Tra le tante cose che avresti potuto scegliere di fare finito di giocare, perché hai scelto proprio questa? “Ci sono tanti motivi. Questo tipo di vita mi ha sempre attratto ma non ho mai avuto modo di poterla fare. Penso che per scegliere la terra ci voglia coraggio, almeno quanto me ne è servito per decidere di smettere di giocare. A quel punto, a 37 anni, mi sono trovato con il problema di reinventarmi una vita lavorativa. Io credo che lavoro richiama lavoro, ci vuole tempo e pazienza ma ho fatto questa scelta perché la natura mi da libertà. Sono cresciuto stando sempre all’ aperto, sono un po’ ‘selvaggio’ e questo è un modo per continuare a vivere all’ aria aperta percio’ sono contentissimo della situazione che mi sono creato e di poterla condividere con questi animali meravigliosi. Certo ci vuole costanza, determinazione, ma è una vita che insegna molto. Devi dare alla terra qualcosa ogni giorno, se poi vuoi dalla terra qualcosa in cambio.”

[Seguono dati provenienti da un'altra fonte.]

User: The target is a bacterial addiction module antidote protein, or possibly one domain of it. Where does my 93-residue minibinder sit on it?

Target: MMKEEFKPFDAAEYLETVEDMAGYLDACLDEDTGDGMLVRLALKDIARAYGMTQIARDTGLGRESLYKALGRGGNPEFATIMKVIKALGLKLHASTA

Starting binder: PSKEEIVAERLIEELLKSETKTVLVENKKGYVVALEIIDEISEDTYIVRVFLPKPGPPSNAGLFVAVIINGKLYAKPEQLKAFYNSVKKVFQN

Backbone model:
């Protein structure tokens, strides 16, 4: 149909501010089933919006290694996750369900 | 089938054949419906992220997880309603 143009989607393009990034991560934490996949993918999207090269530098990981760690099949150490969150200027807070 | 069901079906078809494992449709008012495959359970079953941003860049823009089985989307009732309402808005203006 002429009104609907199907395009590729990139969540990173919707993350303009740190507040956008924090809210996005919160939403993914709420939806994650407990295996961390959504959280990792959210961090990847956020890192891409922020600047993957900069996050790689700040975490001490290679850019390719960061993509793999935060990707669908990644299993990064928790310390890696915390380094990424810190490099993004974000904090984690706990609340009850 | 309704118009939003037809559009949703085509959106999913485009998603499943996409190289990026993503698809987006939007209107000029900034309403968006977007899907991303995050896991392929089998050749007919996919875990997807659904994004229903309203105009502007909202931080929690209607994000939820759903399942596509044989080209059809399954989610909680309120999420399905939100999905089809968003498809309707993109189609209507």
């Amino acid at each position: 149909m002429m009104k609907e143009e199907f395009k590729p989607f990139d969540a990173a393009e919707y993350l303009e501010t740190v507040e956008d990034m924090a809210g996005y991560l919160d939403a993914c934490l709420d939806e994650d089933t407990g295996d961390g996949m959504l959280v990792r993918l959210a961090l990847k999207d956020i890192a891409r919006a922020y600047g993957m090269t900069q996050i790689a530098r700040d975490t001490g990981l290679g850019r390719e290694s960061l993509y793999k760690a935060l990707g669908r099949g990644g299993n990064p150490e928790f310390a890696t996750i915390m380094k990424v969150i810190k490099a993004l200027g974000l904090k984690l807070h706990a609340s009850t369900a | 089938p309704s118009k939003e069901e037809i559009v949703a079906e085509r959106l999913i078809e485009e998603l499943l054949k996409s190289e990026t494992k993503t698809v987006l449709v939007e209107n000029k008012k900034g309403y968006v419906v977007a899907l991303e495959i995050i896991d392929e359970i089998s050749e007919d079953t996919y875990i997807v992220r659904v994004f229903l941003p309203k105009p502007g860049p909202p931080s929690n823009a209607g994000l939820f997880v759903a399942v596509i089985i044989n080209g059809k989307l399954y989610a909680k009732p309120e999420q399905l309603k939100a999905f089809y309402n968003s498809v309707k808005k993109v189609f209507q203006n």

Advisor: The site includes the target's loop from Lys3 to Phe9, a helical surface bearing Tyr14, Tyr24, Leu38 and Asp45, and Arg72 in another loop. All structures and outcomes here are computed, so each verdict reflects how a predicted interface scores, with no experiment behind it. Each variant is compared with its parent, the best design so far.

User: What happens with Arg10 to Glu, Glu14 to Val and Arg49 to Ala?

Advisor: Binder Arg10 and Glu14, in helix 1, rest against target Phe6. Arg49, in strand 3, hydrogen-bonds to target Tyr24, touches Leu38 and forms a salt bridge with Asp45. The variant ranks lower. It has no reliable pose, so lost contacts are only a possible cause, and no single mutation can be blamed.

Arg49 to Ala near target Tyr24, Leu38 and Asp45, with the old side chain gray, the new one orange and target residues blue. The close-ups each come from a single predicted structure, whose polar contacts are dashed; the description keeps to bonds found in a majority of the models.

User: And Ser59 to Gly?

Hai scelto di allevare asine ragusane, perché? “Perché sono animali straordinari, hanno servito per secoli l’ uomo, le famiglie, gli eserciti, ora sono dimenticati e in difficoltà e ho pensato che, dedicandomi a loro, posso raggiungere due obbiettivi: dare una mano a loro, che sono in via di estinzione, e renderli utili per chi ha bisogno.”

Utili a cosa? “Farò produrre loro del latte che ha molte proprietà positive, ma soprattutto le usero ‘ per l’ ‘onoterapia’, una forma di ‘pet therapy’ per aiutare chi, in particolare bambini disabili ma non solo, ha difficoltà nella socializzazione e altri problemi. Gli asini sono gli animali ideali per questo tipo di cure. Al contrario di quello che si dice, sono estremamente intelligenti e sono piu’ mansueti dei cavalli, hanno meno istinto di competizione, io li sto abituando al contatto umano e loro rispondono benissimo, e imparano tanto, riescono a mantenere la memoria di quello che gli si insegna. Le persone che vengono in contatto con loro possono sperimentare una nuova forma di comunicazione che va oltre il verbale, imparare a prendere coscienza delle proprie sensazioni.”

E insieme all’ onoterapia, che altro ci sarà nella ‘Terra dei bambini’? “Una fattoria didattica, dove possano venire bimbi di tutte le età, anche con le scuole, a imparare che cosa si fa in una fattoria, come coltivare i prodotti della terra, come rapportarsi con gli animali. La fattoria sarà costruita in blocchetti di paglia, tutto superecologico, è questa la strada del futuro, e le nuove generazioni devono impararlo presto.”

In quanti lavorate a ‘Terra dei bambini’? “Per ora siamo in due, e il lavoro è tantissimo.”

Com’é la tua giornata?“Sveglia presto, cura dell’ orto, poi mi occupo degli animali, tutto quello (tanto) che c’è da fare durante la giornata.”